David schaut ihn sich genauer an - der Schutzwall ist noch da. Und alle Schafe auch. Gott sei Dank!

Hier draußen gibt es wilde Tiere – Löwen und Bären. Gott hat ihn und seine Herde auch heute Nacht wieder gut behütet.

David steht auf, und packt seine Sachen in seinen Beutel. Seine Decke, sein Essen und seine Harfe – er hat hier draußen tatsächlich so ein Musikinstrument.

Dann kümmert er sich um seine Schafe – das sind gar nicht wenige. David öffnet das Gatter. Die Schafe und Ziegen blöken jetzt noch lauter.

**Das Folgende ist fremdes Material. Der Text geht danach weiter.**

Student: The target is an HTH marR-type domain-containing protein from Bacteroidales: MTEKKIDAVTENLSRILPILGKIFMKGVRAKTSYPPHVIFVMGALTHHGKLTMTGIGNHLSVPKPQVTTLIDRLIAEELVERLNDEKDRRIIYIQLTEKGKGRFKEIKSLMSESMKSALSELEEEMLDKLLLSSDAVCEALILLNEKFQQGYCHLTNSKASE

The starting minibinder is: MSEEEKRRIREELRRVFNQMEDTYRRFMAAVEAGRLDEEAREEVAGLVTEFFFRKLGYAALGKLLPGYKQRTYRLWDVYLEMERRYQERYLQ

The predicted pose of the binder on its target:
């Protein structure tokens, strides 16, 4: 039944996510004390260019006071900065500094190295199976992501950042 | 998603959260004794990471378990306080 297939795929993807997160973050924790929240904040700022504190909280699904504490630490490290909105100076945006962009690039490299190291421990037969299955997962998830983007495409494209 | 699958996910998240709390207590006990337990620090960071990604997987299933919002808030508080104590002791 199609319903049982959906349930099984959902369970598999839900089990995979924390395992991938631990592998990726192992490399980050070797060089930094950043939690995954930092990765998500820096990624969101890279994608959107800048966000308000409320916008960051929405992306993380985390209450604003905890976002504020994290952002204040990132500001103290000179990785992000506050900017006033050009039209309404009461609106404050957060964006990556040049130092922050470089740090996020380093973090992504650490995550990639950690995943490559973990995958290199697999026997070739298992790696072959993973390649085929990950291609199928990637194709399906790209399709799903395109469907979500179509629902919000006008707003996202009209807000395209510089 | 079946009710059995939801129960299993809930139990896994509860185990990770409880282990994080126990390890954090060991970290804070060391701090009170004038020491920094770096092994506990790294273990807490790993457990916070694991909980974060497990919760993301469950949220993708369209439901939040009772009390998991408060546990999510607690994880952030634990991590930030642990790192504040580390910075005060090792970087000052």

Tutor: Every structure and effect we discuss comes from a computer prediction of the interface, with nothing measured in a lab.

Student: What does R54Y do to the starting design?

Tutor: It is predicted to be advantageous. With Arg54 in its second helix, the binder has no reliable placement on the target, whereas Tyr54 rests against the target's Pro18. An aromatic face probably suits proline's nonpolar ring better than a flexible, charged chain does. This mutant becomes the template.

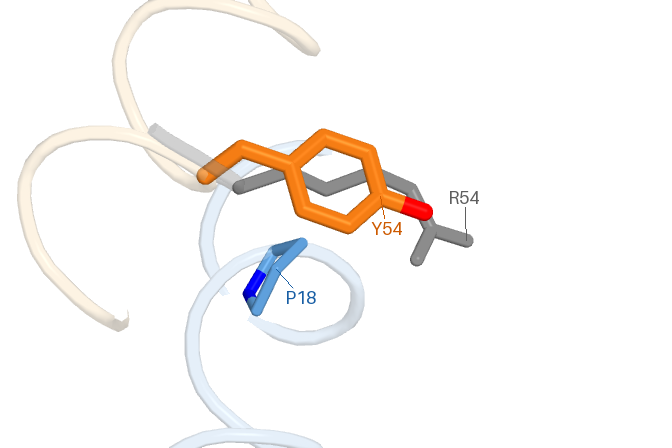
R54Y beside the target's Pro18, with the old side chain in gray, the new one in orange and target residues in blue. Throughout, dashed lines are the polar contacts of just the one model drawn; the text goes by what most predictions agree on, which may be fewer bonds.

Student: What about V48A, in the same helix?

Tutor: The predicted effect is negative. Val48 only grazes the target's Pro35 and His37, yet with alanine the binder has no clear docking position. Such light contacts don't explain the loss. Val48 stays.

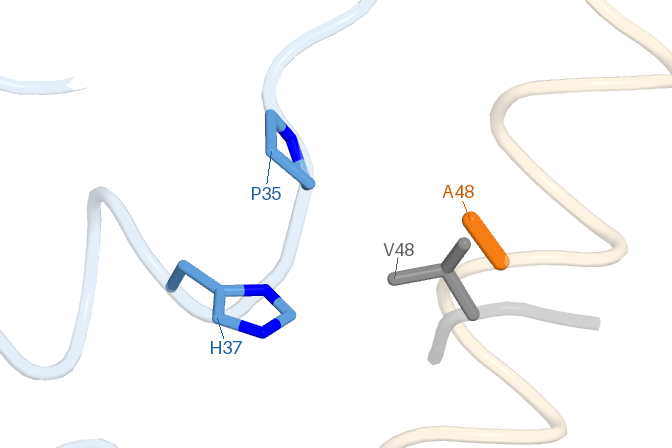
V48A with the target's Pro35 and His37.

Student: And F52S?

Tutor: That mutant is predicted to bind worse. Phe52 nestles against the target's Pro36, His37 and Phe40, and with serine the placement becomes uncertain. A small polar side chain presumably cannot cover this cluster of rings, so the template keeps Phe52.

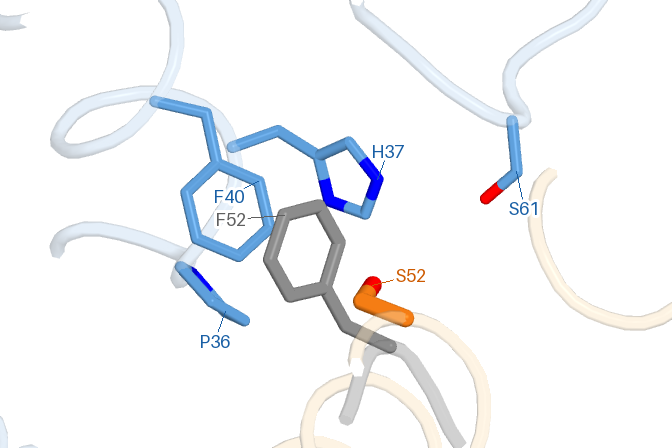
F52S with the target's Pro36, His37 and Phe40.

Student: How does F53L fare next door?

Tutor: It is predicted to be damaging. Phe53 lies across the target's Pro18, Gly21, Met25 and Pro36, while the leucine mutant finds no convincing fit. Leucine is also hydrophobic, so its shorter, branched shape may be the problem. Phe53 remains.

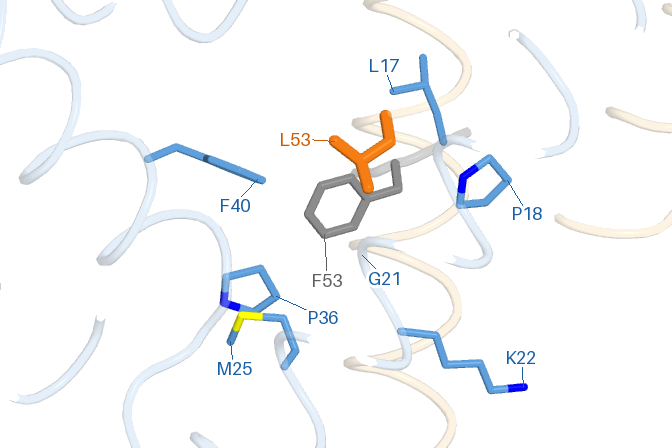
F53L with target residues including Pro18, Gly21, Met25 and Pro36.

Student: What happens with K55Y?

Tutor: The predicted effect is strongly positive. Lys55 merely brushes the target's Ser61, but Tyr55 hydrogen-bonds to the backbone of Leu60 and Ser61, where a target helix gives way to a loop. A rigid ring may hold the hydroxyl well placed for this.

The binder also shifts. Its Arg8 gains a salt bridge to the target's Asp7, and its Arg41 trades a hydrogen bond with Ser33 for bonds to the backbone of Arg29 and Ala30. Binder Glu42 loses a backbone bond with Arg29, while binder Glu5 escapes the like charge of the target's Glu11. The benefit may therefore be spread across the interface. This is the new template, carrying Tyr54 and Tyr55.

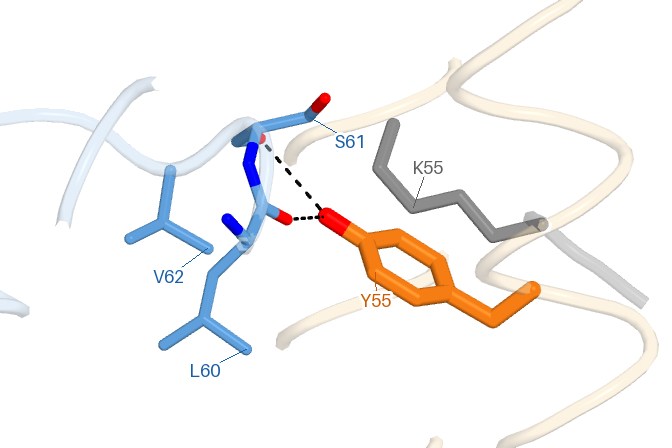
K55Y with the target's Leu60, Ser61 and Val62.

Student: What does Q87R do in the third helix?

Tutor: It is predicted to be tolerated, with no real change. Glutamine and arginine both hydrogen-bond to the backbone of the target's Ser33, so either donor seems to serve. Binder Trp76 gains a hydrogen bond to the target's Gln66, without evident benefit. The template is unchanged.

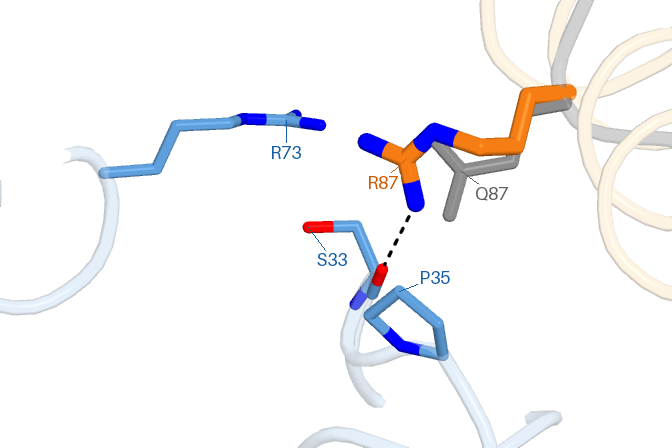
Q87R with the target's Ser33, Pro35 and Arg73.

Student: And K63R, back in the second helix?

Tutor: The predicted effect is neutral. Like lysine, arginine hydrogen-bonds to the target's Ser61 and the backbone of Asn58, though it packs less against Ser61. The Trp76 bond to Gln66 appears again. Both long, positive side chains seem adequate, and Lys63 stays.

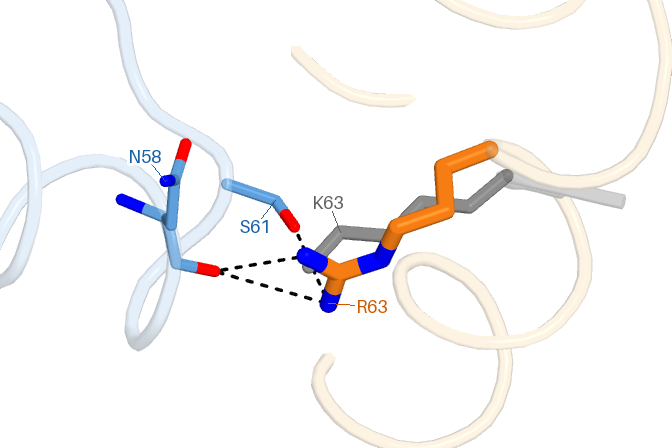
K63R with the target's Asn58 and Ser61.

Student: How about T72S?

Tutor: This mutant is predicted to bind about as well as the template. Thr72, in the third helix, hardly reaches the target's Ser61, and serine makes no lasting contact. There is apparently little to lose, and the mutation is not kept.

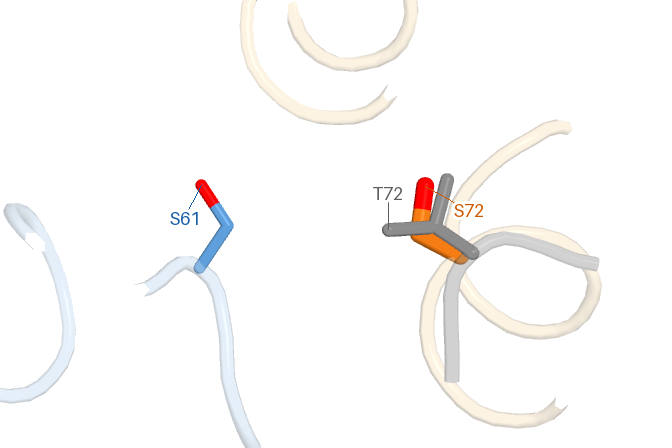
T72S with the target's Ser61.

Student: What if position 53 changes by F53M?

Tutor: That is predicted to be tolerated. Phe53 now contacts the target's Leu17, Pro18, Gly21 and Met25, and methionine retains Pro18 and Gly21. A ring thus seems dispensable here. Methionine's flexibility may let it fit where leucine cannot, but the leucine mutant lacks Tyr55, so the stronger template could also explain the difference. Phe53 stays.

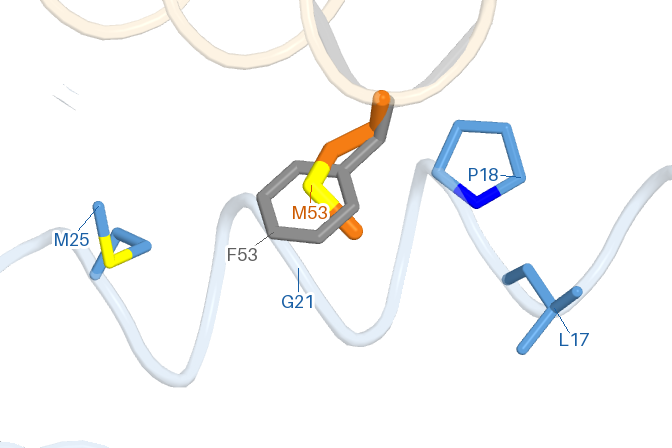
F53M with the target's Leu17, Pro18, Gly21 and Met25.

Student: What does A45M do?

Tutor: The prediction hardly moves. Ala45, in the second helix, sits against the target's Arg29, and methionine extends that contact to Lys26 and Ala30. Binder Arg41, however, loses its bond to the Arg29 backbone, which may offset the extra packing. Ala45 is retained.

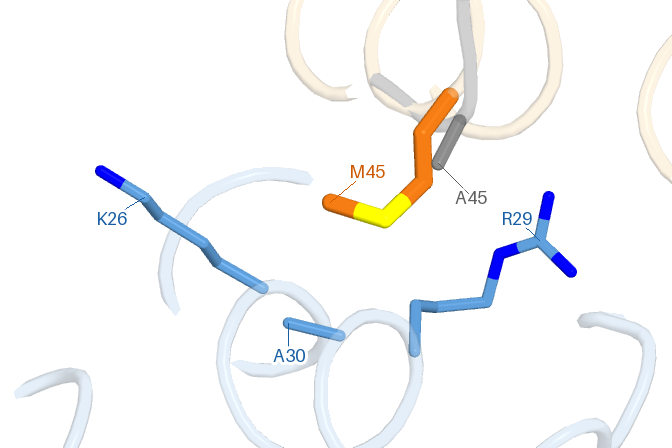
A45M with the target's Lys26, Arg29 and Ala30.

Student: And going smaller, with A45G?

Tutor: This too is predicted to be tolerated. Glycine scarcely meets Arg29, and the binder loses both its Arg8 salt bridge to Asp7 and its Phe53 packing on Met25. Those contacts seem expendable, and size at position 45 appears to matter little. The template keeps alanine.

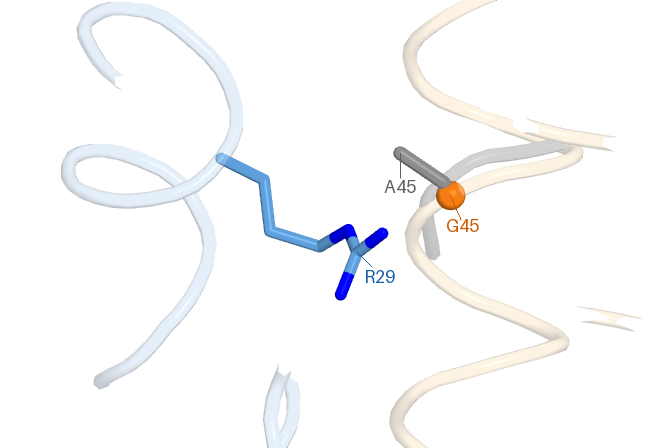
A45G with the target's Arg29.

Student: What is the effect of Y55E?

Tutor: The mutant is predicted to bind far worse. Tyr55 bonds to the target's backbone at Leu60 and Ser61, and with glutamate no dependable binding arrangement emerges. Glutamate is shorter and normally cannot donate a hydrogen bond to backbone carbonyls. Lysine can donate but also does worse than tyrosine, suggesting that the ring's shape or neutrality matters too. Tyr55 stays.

David lässt ein Schaf nach dem anderen aus dem Gatter. Dabei streicht jedes über den Kopf und sagt zu jedem seinen Namen. „Komm, Johann, wir gehen jetzt gleich zur Quelle, dann gibt’s erst mal was zu trinken.“ sagt er zu einem. 

Während so nach und nach alle Schafe aus dem Gehege kommen, schaut David immer wieder nach, was seine Herde draußen macht. Alle sammeln sich um Johann. Er scheint der Leithammel zu sein. Schließlich sind alle Schafe draußen, und das Gatter in der Felsenschlucht leer. David schließt das Tor und klettert mit seiner Herde den steinigen Weg in ein Tal hinab. Von weitem hört man schon das Plätschern des Wassers. Und tatsächlich, nach einigen Metern sieht man einen kleinen See, der in einen Bach mündet. Dorthin bringt er seine Schafe. Dabei passt er auf, dass keines verloren geht. Sein Hund umrundet die Schafe und passt mit auf.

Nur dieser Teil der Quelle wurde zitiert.